New "smart" polymer opens door for medical use of low-power near-infrared light
Researchers at the University of California, San Diego (UCSD) have conducted initial testing of a new "smart" plastic material which may bring about new uses in medicine for near-infrared (NIR) light. According to early experiments, the plastic material will break down into non-toxic particles in response to lower-power NIR light. This may lead to improved treatment of, for example, tumors, or improvements in the release of tracing compounds and imaging agents for improved medical diagnostics applications.
Anyone who has attempted to pick up a old plastic bag only to have it crumble into tiny fragments is aware that certain plastics degrade (break down) when subjected to things such as prolonged exposure to sunlight and oxygen. This property may have implications in medicine. Some forms of electromagnetic radiation (other than visible light) are able to pass through tissue.
The visible light which enables you to read this article is unable to do this as the photons are stopped by the skin, but other wavelengths of light pass through easily. High wavelength photons such as X and gamma rays can easily pass through very dense materials, including the body, though they affect tissue in the process by ionizing it. Other forms of electromagnetic radiation can produce varied effects: for example, significant amounts of infrared radiation can cause damage in the form of heat.

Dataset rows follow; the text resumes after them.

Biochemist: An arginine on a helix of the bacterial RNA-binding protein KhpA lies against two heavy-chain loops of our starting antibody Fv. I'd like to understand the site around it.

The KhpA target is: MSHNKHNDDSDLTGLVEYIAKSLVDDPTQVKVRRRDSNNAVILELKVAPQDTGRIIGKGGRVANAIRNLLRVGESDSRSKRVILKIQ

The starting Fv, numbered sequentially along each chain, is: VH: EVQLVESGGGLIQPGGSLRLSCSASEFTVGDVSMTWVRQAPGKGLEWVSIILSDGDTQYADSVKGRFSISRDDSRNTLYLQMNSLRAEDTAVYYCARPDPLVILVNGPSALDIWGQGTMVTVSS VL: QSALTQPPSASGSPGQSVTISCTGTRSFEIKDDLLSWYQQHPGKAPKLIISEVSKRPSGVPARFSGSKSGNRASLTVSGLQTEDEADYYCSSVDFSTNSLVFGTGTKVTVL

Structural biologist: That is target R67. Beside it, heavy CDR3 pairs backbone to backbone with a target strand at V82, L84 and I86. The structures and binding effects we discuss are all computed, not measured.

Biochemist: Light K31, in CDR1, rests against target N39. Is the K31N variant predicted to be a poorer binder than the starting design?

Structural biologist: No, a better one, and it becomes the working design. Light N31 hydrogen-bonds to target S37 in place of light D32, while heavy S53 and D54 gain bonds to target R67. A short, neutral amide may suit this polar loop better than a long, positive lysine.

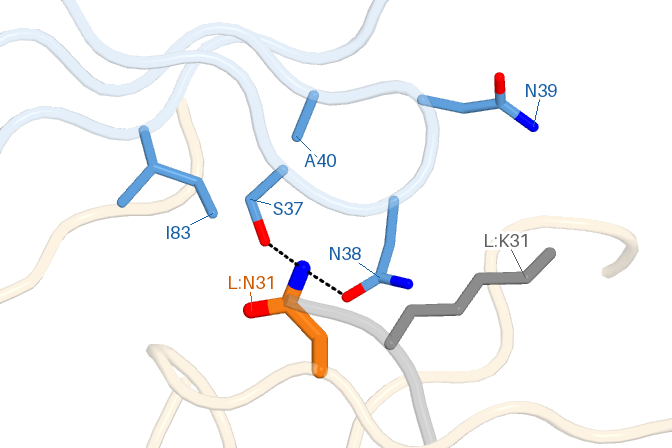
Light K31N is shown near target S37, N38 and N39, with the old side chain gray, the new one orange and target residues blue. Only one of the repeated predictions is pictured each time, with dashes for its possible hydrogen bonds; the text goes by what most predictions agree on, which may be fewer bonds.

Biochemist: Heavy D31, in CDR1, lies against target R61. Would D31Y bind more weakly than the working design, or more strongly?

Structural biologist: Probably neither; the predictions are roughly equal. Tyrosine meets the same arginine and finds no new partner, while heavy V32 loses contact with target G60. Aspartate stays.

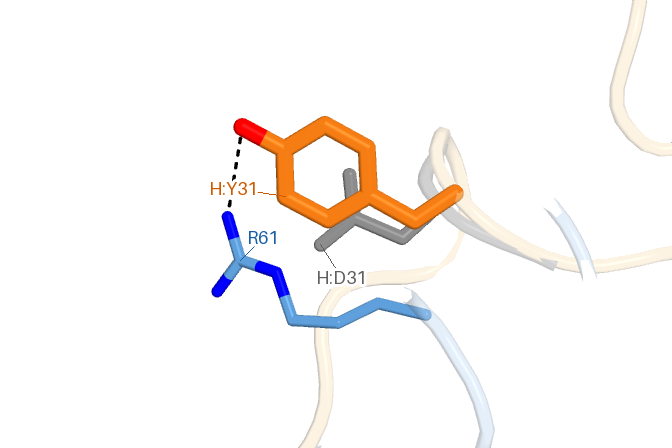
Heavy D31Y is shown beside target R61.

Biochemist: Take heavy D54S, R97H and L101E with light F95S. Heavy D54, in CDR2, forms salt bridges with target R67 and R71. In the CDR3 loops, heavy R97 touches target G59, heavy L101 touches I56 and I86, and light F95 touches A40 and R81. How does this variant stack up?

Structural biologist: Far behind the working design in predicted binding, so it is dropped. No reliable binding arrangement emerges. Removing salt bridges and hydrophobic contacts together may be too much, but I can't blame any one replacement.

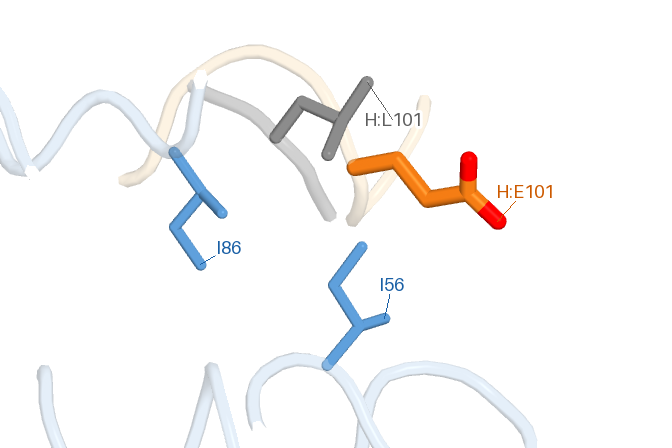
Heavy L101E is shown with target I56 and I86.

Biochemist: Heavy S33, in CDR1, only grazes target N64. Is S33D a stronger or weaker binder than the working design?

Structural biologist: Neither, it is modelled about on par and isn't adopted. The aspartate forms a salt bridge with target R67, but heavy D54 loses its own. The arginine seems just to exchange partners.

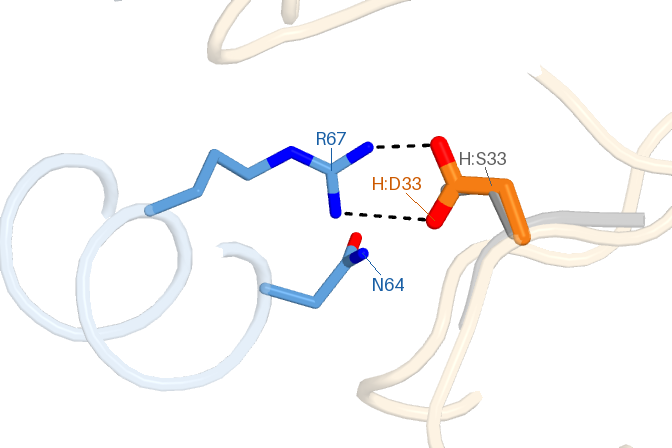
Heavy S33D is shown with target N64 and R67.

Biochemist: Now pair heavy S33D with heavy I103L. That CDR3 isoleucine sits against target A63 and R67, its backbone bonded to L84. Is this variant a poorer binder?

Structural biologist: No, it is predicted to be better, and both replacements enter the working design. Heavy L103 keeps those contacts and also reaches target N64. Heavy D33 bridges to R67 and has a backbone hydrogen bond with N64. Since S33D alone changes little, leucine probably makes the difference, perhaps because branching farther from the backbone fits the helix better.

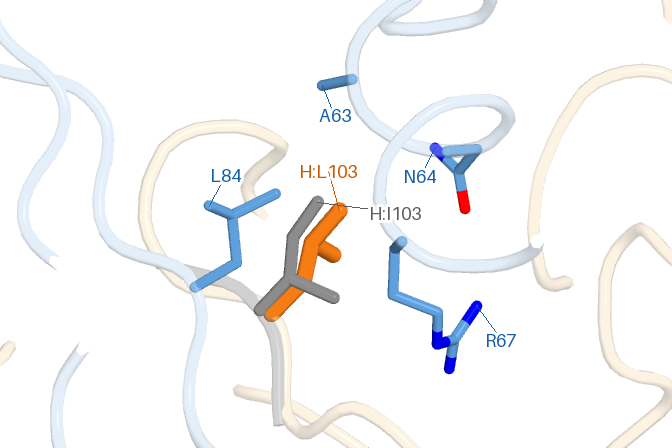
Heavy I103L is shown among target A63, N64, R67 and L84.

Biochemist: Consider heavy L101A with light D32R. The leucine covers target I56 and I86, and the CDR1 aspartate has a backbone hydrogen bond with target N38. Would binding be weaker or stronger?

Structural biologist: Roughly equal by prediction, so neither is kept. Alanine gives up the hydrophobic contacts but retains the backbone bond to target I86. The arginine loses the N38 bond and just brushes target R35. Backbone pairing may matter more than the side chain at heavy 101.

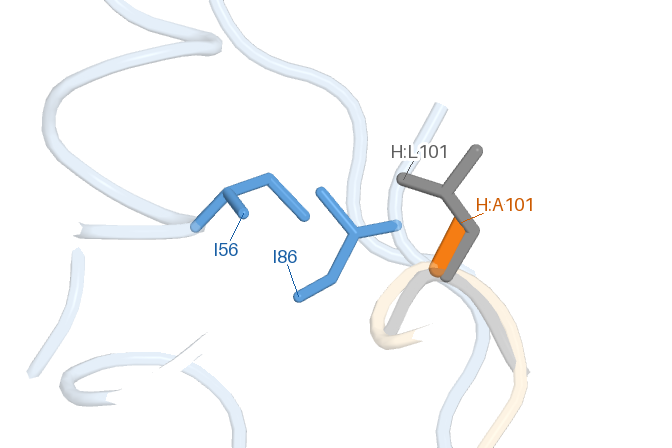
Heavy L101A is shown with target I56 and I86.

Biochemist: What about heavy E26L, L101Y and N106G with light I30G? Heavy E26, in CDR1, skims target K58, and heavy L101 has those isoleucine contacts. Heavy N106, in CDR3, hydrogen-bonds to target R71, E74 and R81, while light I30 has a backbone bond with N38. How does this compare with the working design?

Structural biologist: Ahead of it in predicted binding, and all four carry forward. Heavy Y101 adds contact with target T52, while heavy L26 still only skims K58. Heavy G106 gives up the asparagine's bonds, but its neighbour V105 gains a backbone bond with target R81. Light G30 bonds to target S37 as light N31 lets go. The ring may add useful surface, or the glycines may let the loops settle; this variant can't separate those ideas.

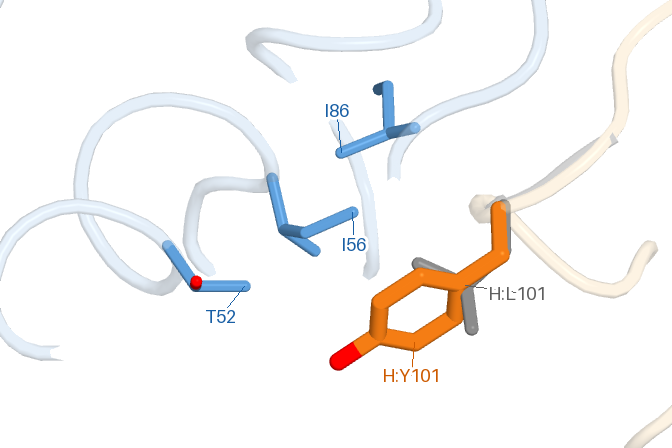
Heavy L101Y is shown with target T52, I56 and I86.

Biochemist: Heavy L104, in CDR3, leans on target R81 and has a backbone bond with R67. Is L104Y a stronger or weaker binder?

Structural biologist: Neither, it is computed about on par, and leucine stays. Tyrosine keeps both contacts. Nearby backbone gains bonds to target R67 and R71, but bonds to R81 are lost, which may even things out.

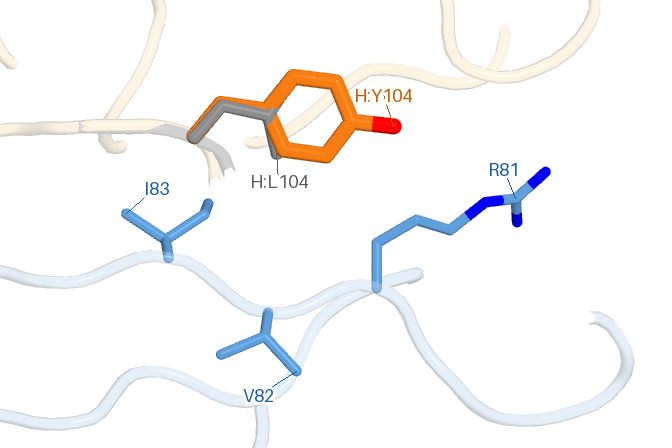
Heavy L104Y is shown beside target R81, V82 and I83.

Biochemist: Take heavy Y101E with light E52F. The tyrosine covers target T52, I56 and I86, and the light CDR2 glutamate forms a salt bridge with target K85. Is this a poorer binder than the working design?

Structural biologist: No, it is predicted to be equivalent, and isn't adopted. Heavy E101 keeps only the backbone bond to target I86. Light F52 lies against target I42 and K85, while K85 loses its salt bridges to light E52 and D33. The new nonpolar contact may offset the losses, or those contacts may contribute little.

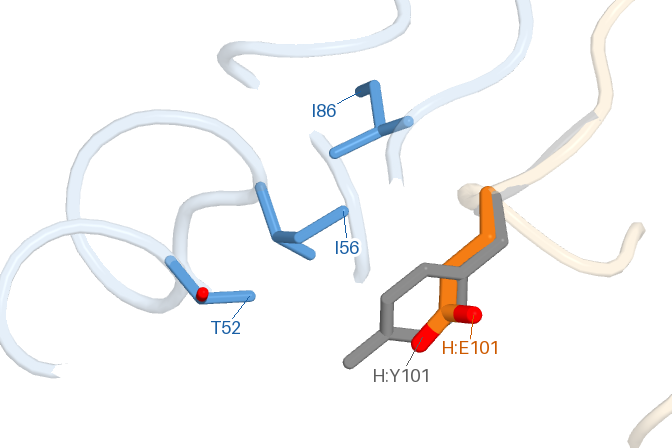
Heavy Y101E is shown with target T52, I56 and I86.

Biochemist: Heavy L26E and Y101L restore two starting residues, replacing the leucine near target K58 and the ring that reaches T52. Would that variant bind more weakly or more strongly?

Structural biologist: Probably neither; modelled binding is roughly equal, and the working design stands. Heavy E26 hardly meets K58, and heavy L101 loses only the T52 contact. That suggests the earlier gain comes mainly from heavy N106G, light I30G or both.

Just beyond the wavelength of visible light, however, is NIR. NIR light is a non-ionizing form of electromagnetic radiation able to pass through skin and up to four inches of tissue. This property of NIR light enables it to be of use in near-infrared spectroscopy and imaging, both of considerable use in medicine. In response to lower-power NIR, the plastic material being explored by the UCSD researchers will break down into non-toxic particles. Significantly, this will occur at levels of lower-power NIR light exposure which are "biologically benign".
New medical uses
This may enable the construction of "microdevices" such as hydrogels able to release medicinal compounds to surrounding tissues, at precise locations and timings, which could lead to improved treatment of, for example, tumors, or improvements in the release of tracing compounds and imaging agents for improved diagnostics. The research team from the Laboratory for Bioresponsive Materials, led by Adah Almutairi claim, "to the best of our knowledge, this is the first example of a polymeric material capable of disassembly into small molecules in response to harmless levels of irradiation."
The UCSD team's research was published in September 2011 in the ACS journal Macromolecules.